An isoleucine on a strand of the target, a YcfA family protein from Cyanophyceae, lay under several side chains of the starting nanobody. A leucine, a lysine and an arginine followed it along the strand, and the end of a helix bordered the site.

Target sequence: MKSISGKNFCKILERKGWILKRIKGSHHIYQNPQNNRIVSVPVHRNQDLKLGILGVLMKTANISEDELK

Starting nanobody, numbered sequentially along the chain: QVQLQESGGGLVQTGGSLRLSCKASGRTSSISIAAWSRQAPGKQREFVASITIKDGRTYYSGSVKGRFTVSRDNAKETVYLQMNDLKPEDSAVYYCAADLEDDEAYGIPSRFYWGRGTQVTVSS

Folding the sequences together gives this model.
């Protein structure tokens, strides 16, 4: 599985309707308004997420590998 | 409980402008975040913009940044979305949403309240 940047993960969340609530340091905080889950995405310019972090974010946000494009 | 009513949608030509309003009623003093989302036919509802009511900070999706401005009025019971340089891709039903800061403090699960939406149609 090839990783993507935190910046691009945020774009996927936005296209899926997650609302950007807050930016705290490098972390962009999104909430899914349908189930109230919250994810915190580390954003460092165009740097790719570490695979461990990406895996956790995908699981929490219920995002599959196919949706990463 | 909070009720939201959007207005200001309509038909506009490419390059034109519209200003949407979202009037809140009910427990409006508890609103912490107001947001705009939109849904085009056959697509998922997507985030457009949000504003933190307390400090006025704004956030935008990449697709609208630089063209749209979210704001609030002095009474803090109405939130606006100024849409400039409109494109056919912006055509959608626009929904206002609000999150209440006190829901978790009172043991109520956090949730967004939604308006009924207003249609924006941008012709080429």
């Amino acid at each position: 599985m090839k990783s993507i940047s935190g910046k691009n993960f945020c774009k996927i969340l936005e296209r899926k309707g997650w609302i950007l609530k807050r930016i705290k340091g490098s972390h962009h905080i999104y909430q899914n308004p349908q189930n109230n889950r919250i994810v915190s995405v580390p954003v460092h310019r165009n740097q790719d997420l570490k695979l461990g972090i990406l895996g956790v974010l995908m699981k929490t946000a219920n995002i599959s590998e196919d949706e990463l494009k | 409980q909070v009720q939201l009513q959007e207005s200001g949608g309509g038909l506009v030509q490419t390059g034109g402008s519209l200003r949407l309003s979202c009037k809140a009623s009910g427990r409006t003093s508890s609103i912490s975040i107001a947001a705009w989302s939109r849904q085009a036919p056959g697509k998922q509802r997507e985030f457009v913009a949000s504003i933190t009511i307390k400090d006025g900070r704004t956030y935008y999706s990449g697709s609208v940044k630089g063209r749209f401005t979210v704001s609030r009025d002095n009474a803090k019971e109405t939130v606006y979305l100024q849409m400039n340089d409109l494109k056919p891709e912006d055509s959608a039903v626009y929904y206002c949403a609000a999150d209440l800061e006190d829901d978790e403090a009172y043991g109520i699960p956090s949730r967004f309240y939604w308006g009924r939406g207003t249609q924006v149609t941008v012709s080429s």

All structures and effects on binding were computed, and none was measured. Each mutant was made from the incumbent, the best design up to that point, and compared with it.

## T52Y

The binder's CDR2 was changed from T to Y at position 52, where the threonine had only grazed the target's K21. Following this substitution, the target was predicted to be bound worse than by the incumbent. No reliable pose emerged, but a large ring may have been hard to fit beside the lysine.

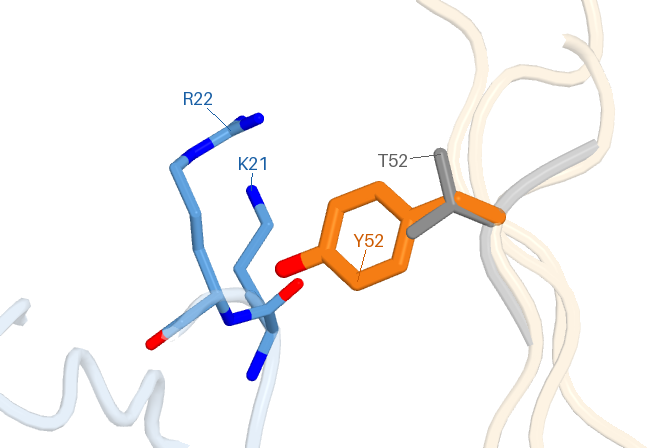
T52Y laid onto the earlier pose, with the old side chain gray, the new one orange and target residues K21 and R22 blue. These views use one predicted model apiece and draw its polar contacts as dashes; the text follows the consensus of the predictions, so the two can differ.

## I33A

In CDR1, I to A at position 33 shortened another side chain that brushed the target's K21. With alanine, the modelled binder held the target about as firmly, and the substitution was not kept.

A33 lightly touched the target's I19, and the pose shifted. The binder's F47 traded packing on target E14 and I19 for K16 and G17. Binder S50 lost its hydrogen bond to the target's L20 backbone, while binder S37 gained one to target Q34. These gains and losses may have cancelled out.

──────────────────────────────

### Your assignment
The output is the data above, repeated exactly, with pictures omitted.

### Answer section
An isoleucine on a strand of the target, a YcfA family protein from Cyanophyceae, lay under several side chains of the starting nanobody. A leucine, a lysine and an arginine followed it along the strand, and the end of a helix bordered the site.

Target sequence: MKSISGKNFCKILERKGWILKRIKGSHHIYQNPQNNRIVSVPVHRNQDLKLGILGVLMKTANISEDELK

Starting nanobody, numbered sequentially along the chain: QVQLQESGGGLVQTGGSLRLSCKASGRTSSISIAAWSRQAPGKQREFVASITIKDGRTYYSGSVKGRFTVSRDNAKETVYLQMNDLKPEDSAVYYCAADLEDDEAYGIPSRFYWGRGTQVTVSS

Folding the sequences together gives this model.
């Protein structure tokens, strides 16, 4: 599985309707308004997420590998 | 409980402008975040913009940044979305949403309240 940047993960969340609530340091905080889950995405310019972090974010946000494009 | 009513949608030509309003009623003093989302036919509802009511900070999706401005009025019971340089891709039903800061403090699960939406149609 090839990783993507935190910046691009945020774009996927936005296209899926997650609302950007807050930016705290490098972390962009999104909430899914349908189930109230919250994810915190580390954003460092165009740097790719570490695979461990990406895996956790995908699981929490219920995002599959196919949706990463 | 909070009720939201959007207005200001309509038909506009490419390059034109519209200003949407979202009037809140009910427990409006508890609103912490107001947001705009939109849904085009056959697509998922997507985030457009949000504003933190307390400090006025704004956030935008990449697709609208630089063209749209979210704001609030002095009474803090109405939130606006100024849409400039409109494109056919912006055509959608626009929904206002609000999150209440006190829901978790009172043991109520956090949730967004939604308006009924207003249609924006941008012709080429």
């Amino acid at each position: 599985m090839k990783s993507i940047s935190g910046k691009n993960f945020c774009k996927i969340l936005e296209r899926k309707g997650w609302i950007l609530k807050r930016i705290k340091g490098s972390h962009h905080i999104y909430q899914n308004p349908q189930n109230n889950r919250i994810v915190s995405v580390p954003v460092h310019r165009n740097q790719d997420l570490k695979l461990g972090i990406l895996g956790v974010l995908m699981k929490t946000a219920n995002i599959s590998e196919d949706e990463l494009k | 409980q909070v009720q939201l009513q959007e207005s200001g949608g309509g038909l506009v030509q490419t390059g034109g402008s519209l200003r949407l309003s979202c009037k809140a009623s009910g427990r409006t003093s508890s609103i912490s975040i107001a947001a705009w989302s939109r849904q085009a036919p056959g697509k998922q509802r997507e985030f457009v913009a949000s504003i933190t009511i307390k400090d006025g900070r704004t956030y935008y999706s990449g697709s609208v940044k630089g063209r749209f401005t979210v704001s609030r009025d002095n009474a803090k019971e109405t939130v606006y979305l100024q849409m400039n340089d409109l494109k056919p891709e912006d055509s959608a039903v626009y929904y206002c949403a609000a999150d209440l800061e006190d829901d978790e403090a009172y043991g109520i699960p956090s949730r967004f309240y939604w308006g009924r939406g207003t249609q924006v149609t941008v012709s080429s």

All structures and effects on binding were computed, and none was measured. Each mutant was made from the incumbent, the best design up to that point, and compared with it.

## T52Y

The binder's CDR2 was changed from T to Y at position 52, where the threonine had only grazed the target's K21. Following this substitution, the target was predicted to be bound worse than by the incumbent. No reliable pose emerged, but a large ring may have been hard to fit beside the lysine.

T52Y laid onto the earlier pose, with the old side chain gray, the new one orange and target residues K21 and R22 blue. These views use one predicted model apiece and draw its polar contacts as dashes; the text follows the consensus of the predictions, so the two can differ.

## I33A

In CDR1, I to A at position 33 shortened another side chain that brushed the target's K21. With alanine, the modelled binder held the target about as firmly, and the substitution was not kept.

A33 lightly touched the target's I19, and the pose shifted. The binder's F47 traded packing on target E14 and I19 for K16 and G17. Binder S50 lost its hydrogen bond to the target's L20 backbone, while binder S37 gained one to target Q34. These gains and losses may have cancelled out.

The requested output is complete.